Senate Democrats and House Republicans are fighting for leverage on the $1 trillion dollar farm bill. [WATCH VIDEO]

Democrats are accusing GOP leaders of blocking a conference committee, and on Monday urged them to act “right away” to begin the process of reconciling their competing proposals.

“There is no reason to wait or delay the process any more,” Sen. Debbie Stabenow (D-Mich.), the chairwoman of the Senate Agriculture Committee, told reporters.

{mosads}GOP leaders have yet to send the Senate their farm bill, which is required before a conference can begin and will meet this week to plot strategy, aides told The Hill.

The leverage game is being played on the issue of food stamps. Democrats think they have an advantage if a conference committee convenes right away and pressure builds to complete a farm bill quickly.

House GOP leaders last week stripped their farm bill of food stamp funding in order to secure enough conservative votes for passage of a measure with only farm subsidies.

House Majority Leader Eric Cantor (R-Va.) said the House would work with “dispatch” to produce a food stamp bill but did not say whether Republicans would block a conference committee until one is passed.

Senate Democrats want the conference to begin before the House takes a position on how much food stamps should be cut, since they would be the only ones in conference with a formal negotiating position.

While the Senate farm bill cuts some $4 billion in cuts to food stamps, lawmakers in the House have previously passed a nonbinding budget resolution calling for $135 billion in cuts.

Stabenow on Monday said she was “stunned” to hear Cantor say the split farm bill was not being sent to the Senate and noted that the upper chamber has only 24 scheduled legislative days left to act before farm subsidies expire on Sept. 30.

“We fully expected to receive it in the Senate right away,” Stabenow said. “We can’t go to conference unless we have something from the House.”

The chairwoman said that she wants to take the split farm bill and merge it with the Senate-passed farm bill.

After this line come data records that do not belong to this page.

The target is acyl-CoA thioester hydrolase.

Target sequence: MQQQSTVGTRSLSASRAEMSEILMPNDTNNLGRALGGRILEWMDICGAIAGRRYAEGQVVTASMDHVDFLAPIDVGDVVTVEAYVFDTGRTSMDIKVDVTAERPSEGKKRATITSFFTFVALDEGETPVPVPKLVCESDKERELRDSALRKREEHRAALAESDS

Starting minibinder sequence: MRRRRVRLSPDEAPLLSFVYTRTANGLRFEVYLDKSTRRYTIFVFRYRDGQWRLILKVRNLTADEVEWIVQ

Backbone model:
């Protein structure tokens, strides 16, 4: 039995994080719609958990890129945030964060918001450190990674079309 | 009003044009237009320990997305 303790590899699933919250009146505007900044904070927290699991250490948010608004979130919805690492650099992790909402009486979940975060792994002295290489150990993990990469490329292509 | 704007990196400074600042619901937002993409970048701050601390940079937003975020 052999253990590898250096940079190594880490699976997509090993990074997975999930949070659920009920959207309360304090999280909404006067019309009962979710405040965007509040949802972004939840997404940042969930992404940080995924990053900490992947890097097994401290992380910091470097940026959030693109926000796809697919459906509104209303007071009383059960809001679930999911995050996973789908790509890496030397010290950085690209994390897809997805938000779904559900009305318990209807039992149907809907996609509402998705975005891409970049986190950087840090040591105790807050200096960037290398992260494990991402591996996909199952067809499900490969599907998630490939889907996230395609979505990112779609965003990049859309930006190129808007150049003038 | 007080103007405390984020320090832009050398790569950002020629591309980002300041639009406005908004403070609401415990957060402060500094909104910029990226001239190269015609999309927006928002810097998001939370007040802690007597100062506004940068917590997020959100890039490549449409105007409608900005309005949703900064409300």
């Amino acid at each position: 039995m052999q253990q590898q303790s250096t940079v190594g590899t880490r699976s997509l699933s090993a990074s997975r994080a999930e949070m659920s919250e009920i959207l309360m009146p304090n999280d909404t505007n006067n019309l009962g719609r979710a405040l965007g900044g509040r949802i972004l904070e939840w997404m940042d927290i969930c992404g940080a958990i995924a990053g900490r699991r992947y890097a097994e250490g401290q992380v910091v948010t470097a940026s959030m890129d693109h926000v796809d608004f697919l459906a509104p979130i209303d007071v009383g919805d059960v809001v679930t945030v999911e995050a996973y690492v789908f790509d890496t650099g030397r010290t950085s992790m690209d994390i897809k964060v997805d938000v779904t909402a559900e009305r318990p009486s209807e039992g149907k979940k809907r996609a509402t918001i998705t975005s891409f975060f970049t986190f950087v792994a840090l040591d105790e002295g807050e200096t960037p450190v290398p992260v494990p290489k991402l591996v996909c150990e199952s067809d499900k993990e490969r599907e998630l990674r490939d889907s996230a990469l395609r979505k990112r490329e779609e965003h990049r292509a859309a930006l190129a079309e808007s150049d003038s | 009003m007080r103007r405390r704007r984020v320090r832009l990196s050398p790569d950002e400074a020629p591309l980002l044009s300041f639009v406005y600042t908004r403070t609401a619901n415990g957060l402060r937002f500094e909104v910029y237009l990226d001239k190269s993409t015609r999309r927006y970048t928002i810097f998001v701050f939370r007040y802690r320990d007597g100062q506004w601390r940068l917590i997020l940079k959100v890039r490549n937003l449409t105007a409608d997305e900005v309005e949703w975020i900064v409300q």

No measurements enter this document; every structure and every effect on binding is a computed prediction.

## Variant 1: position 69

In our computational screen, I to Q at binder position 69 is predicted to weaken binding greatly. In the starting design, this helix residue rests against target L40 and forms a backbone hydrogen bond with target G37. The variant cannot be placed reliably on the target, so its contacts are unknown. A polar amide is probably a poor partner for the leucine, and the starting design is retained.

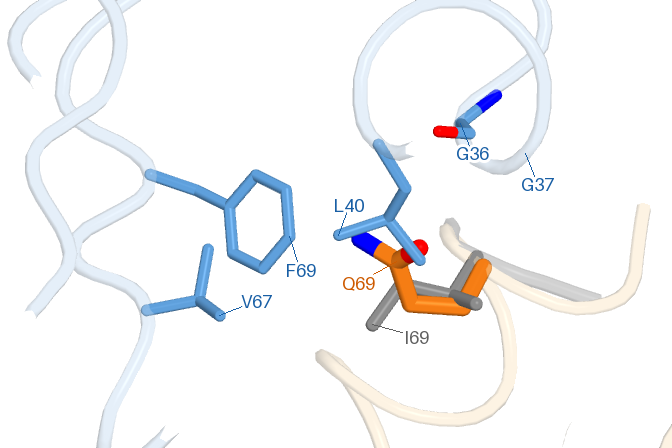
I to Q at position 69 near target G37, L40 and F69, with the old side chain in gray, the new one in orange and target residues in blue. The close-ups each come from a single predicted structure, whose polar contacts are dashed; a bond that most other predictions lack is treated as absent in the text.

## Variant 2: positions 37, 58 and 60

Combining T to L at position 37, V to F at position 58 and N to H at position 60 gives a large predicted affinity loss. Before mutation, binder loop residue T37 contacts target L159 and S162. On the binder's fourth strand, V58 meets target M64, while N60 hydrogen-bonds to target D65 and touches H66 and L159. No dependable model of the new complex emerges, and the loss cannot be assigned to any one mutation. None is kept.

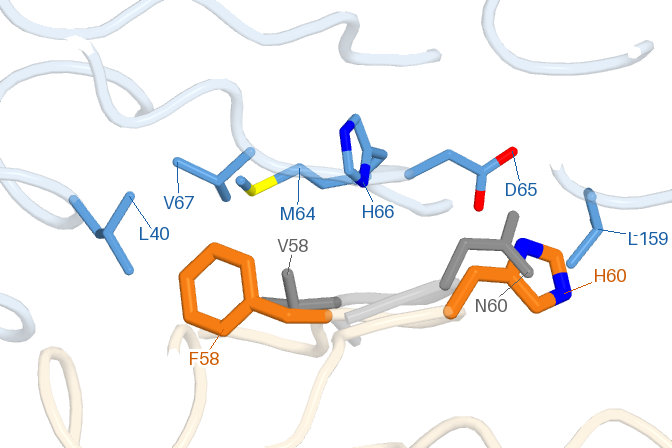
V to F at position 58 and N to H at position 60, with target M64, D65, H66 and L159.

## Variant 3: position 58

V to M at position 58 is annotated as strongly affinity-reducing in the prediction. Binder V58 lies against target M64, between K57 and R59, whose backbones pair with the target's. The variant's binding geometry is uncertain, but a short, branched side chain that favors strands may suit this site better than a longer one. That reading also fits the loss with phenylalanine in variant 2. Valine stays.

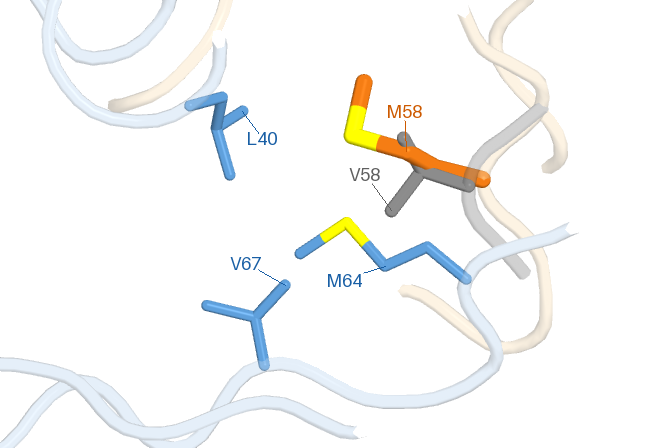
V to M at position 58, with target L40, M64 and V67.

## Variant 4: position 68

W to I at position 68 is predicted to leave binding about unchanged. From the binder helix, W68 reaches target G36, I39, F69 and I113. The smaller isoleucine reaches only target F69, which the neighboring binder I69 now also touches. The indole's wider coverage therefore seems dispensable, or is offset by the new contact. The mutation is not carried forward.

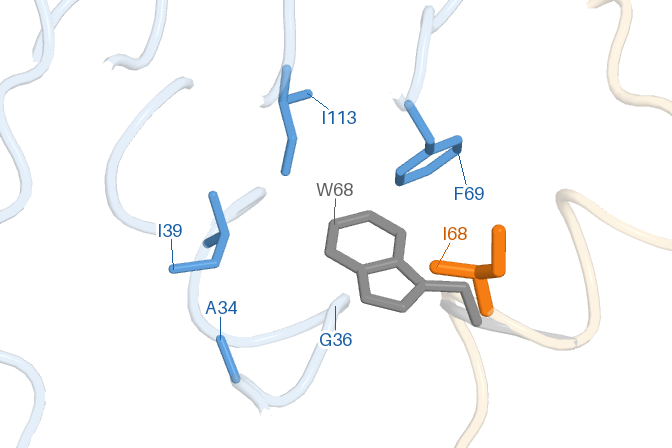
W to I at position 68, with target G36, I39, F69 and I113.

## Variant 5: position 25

“It appears that leadership wants to pass a Republican only nutrition bill. … We are prepared with what has already been passed to go to conference,” Stabenow said.

Stabenow also ruled out passing a farm bill without a food stamps title, arguing that this would leave food stamps vulnerable to annual appropriation fights.

Lobbyists for the farm industry are deeply concerned about the emerging standoff and fear the process is stalling.

“We’re looking for what Speaker Boehner’s next move might be. Whether it’s sending the bill over to the Senate so that we can get a conference started or taking the nutrition title back to the House Ag Committee, the sooner the better,” American Farm Bureau lobbyist Mary Kay Thatcher said.

The National Corn Growers Association (NCGA), which helped ensure passage of the House farm bill with a last-minute endorsement, is putting pressure on Republican leaders to act.

“It was a very difficult decision for us to make that decision to go with that House bill that was split. It was done with the promise from House leadership that this would get us one step closer to getting the farm done,” NCGA President Pam Johnson said. “We want to know what the path forward is.”

She said representatives from the corn lobby would be visiting House members this week to demand answers.

“If that answer is, ‘I don’t no,’ that is not an answer that is acceptable to us,” Johnson said.

The corn growers have no position on whether a nutrition bill should pass the House before a conference committee, but Johnson said speed is key.

“We want to here them to name conferees soon,” she said.

Johnson said a simple extension of the 2008 bill would not work for her members because export promotion programs like the Market Access Program would expire in September.

So far, the House has not decided what its food stamp bill will look like. Most sources expect it will cut deeper than the $20.5 billion food stamps that were in the original farm bill, which failed on the House floor last month.

Stabenow warned House Republicans not to pass a bill that contains anything like the 2014 House budget resolution from Rep. Paul Ryan (R-Wis.).
“That is so extreme that we have bipartisan opposition in the Senate,” she warned. “Getting a farm bill done is going to require bipartisanship in the Senate and in the House.”

To prod the House into acting quickly, Stabenow said she would not support a simple extension of the 2008 farm commodity subsidies. Such an extension would not touch on all aspects of the farm bill and would not reduce the deficit, she said.

“I’m not going to support an extension that leaves out big, important pieces of farm policy and keeps subsidies that we all agree should be eliminated,” she said. “First of all, we could not pass that through the Senate, nor would the president sign that kind of bill.”

Stabenow said she is open to an unconventional process to reconcile the farm bill, such as a negotiation just between the chairmen and ranking members of the agriculture committees if no conference can be convened.

“Given the strange process we have had in the House, I will support any fair and open process that gets us a bipartisan, comprehensive farm bill,” she said. 

— This story was first posted at 2:49 p.m. and has been updated.